Carriage of Malassezia spp. yeasts in Cornish Rex, Devon Rex and Domestic short-haired cats: a cross-sectional survey

Carriage of Malassezia spp. yeasts in healthy Cornish Rex cats (CRC) was compared with that in Devon Rex (DRC) and Domestic short-haired (DSH) cats. Samples obtained from the left external ear canal, anus and claw fold of digit III of the left fore foot by swabbing, and the axilla and groin using contact plates, were incubated for yeasts on modified Dixon's agar at 32 degrees C for 7 days. Malassezia species were isolated from 90% of the DRC, but from only 39% of the CRC and 50% of the DSH cats.

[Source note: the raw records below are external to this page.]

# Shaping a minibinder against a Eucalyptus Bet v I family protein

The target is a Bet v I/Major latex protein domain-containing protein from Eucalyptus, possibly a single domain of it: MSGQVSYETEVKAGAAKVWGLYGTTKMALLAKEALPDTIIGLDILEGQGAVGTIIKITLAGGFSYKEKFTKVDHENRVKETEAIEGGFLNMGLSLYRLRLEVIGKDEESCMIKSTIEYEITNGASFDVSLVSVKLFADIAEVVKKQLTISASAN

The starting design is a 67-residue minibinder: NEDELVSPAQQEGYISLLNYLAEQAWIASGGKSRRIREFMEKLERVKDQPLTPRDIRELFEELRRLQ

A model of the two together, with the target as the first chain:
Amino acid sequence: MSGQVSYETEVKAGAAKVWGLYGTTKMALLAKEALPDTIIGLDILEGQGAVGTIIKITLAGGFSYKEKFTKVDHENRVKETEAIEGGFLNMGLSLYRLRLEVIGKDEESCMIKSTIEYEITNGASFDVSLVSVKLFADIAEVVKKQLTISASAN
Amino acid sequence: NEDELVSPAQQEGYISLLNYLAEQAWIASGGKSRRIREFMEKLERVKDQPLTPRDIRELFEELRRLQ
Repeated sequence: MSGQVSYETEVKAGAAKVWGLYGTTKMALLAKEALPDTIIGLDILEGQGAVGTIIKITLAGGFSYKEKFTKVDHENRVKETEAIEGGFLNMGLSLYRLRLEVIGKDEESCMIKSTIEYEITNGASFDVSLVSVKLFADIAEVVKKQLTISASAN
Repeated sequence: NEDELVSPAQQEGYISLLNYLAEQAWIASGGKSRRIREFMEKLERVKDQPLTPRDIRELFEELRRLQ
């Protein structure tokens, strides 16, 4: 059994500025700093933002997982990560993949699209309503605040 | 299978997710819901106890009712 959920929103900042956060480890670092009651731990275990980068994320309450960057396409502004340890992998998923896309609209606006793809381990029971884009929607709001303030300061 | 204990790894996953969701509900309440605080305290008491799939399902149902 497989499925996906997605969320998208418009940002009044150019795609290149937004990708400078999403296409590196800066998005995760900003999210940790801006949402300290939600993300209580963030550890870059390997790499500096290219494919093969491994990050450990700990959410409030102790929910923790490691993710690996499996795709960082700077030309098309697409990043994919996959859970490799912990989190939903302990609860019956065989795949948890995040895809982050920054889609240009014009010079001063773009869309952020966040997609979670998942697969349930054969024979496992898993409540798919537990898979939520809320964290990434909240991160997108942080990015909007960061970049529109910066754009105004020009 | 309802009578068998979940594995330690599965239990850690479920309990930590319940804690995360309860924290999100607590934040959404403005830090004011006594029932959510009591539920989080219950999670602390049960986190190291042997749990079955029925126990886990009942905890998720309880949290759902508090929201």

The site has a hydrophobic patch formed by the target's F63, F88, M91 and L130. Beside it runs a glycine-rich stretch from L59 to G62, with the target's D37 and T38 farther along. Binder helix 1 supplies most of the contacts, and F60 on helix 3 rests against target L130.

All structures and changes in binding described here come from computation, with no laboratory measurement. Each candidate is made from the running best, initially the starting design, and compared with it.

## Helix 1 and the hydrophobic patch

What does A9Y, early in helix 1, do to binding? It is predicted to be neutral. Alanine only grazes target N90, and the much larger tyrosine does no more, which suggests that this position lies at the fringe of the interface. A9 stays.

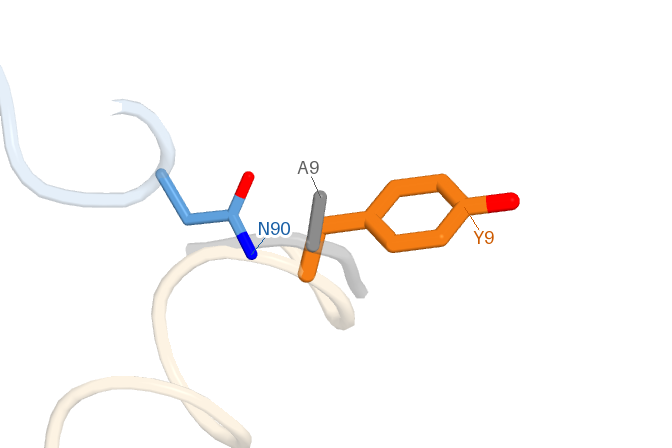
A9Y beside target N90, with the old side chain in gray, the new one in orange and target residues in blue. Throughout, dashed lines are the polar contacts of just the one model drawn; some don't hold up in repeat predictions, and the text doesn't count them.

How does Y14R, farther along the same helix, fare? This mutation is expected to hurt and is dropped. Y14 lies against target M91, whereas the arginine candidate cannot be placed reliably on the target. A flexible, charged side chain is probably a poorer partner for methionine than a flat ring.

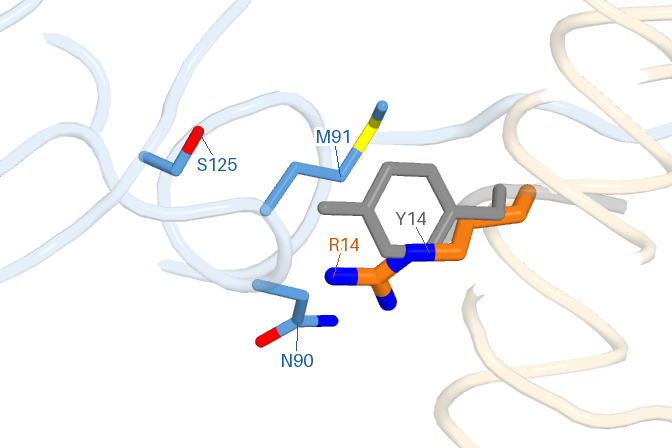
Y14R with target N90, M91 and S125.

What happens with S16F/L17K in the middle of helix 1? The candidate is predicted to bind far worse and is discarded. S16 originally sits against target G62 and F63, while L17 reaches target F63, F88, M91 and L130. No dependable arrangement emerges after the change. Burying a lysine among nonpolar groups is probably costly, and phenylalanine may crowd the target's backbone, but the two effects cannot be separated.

M. pachydermatis accounted for 121 of 141 Malassezia spp. isolates. Five CRC were colonized by M. pachydermatis alone, one CRC yielded only M. nana, and one cat yielded only M. slooffiae, whereas five CRC were colonized by both M. pachydermatis and M. nana and another yielded M. pachydermatis, M. slooffiae and M. nana. M. nana was primarily isolated from the ear canal, whereas M. slooffiae was most often isolated from the claw. Both the frequencies of isolation and the population sizes of M. pachydermatis at all sites sampled in the CRC were comparable to those of 10 healthy DSH cats. Populations of M. pachydermatis in the left axilla and left and right groin in the CRC were significantly lower when compared with counts in a group of 21 healthy DRC, a breed with very similar coat characteristics but prone to seborrheic dermatitis caused by M. pachydermatis.     

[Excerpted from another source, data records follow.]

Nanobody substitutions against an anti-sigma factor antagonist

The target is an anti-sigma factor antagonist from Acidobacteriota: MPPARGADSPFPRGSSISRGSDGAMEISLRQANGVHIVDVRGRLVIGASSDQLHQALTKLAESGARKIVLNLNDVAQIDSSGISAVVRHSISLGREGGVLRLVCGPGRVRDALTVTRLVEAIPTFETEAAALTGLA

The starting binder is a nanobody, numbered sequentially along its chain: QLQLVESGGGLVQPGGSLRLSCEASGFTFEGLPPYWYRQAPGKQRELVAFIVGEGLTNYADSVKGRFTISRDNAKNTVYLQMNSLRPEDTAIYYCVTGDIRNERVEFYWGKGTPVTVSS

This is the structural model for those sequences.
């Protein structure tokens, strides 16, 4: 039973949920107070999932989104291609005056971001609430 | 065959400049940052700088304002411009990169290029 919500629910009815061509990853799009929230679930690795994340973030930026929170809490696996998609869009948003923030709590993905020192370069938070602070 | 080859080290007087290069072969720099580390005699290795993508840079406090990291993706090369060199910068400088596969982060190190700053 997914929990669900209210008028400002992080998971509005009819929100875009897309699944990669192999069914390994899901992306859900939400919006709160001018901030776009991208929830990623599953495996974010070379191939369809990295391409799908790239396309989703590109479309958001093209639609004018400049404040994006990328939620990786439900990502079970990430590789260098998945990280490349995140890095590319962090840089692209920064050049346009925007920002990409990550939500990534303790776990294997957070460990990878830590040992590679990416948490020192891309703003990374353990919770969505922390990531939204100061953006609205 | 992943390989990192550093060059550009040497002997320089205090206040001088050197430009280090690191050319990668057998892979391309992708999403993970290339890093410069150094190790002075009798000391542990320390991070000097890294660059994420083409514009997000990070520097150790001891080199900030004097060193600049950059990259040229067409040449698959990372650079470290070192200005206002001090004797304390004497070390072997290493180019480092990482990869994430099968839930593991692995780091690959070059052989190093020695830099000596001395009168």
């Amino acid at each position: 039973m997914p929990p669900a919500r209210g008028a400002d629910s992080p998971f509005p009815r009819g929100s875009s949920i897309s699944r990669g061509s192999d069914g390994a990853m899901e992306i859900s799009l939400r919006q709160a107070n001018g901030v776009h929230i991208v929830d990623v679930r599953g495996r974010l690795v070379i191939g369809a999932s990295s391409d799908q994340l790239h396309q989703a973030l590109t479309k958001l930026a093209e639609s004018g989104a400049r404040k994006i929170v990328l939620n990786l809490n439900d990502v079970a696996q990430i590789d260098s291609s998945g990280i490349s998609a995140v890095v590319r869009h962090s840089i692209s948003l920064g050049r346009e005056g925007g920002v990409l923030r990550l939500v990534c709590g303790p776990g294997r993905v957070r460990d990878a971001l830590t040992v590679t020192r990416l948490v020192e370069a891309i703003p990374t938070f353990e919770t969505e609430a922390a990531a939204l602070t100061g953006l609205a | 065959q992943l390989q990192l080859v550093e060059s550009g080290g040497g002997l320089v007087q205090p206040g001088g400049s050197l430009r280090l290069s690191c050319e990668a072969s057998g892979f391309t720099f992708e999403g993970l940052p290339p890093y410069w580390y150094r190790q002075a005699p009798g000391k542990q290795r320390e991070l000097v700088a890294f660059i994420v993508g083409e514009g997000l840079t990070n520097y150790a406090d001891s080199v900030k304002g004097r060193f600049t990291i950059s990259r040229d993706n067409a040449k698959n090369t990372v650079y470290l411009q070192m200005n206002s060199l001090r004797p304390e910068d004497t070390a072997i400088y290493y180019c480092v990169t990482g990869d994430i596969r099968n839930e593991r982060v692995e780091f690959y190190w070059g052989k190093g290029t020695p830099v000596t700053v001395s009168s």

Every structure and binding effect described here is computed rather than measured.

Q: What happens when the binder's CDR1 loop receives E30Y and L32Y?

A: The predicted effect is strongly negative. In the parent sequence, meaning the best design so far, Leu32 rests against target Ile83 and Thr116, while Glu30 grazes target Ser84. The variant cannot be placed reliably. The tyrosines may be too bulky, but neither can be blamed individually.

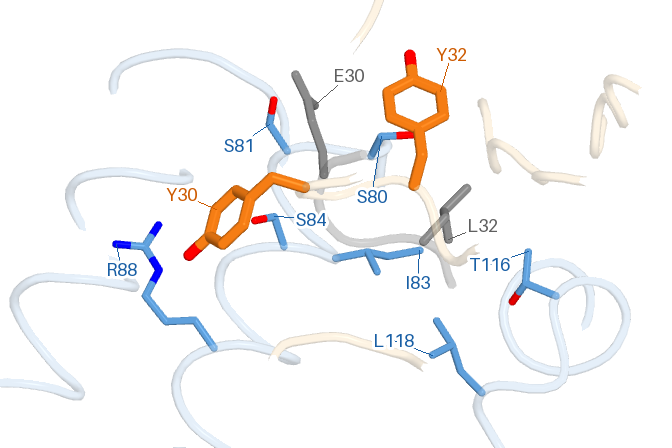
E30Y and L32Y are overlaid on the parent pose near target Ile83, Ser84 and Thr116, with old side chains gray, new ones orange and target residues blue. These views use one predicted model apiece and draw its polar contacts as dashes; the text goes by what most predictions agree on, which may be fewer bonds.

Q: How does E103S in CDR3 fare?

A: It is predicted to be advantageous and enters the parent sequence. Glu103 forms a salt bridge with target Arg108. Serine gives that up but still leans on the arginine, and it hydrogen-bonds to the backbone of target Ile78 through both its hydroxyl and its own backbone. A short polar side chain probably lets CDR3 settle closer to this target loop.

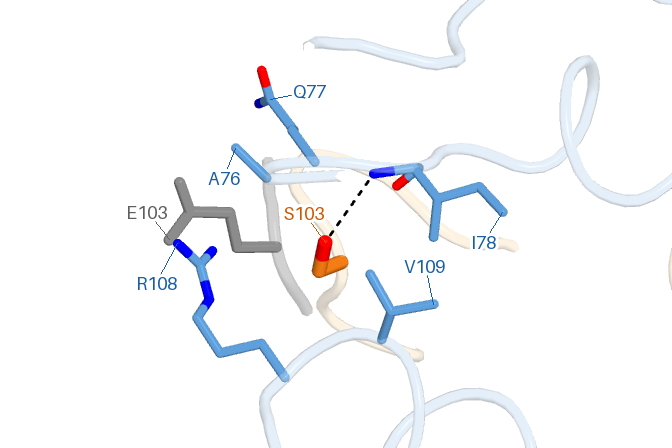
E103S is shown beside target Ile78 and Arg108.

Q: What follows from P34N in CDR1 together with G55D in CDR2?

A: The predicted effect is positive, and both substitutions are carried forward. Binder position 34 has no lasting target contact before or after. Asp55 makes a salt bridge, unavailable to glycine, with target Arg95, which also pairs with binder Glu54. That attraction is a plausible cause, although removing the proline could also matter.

Genotyping of Malassezia pachydermatis isolates from canine healthy skin and atopic dermatitis by internal spacer 1 (IGS1) region analysis

Isolates of Malassezia pachydermatis from healthy dog skin and from dogs with atopic dermatitis were molecularly characterized using internal spacer 1 (IGS1) region analyses, and their phospholipase A2 activity and pH growth profiles were then characterized in vitro. The percentage of isolates from healthy dogs that had the following IGS1 subtypes (isotype, %) were as follows: 1A, 6%; 1B, 27%; 1C, 11%; 2A, 6%; 2B, 6%; 3A, 11%; 3C, 3%; and 3D, 24%. In contrast, 9% of isolates from dogs with atopic dermatitis were isotype IB and 91% were isotype 3D, indicating that isolates of subtype 3D were the most prevalent in dogs with atopic dermatitis. Production of phospholipase A2 was statistically higher in isolates of subtype 3D than in the other subtypes. The subtype 3D isolates showed enhanced growth on alkaline medium compared with non-3D subtype isolates. The main clinical sign of canine Malassezia dermatitis is waxy exudates on the skin, which predispose the patient to development of a yeast overgrowth of the subtype 3D. Increased phospholipase A2 production may be involved in the inflammatory process associated with Malassezia dermatitis.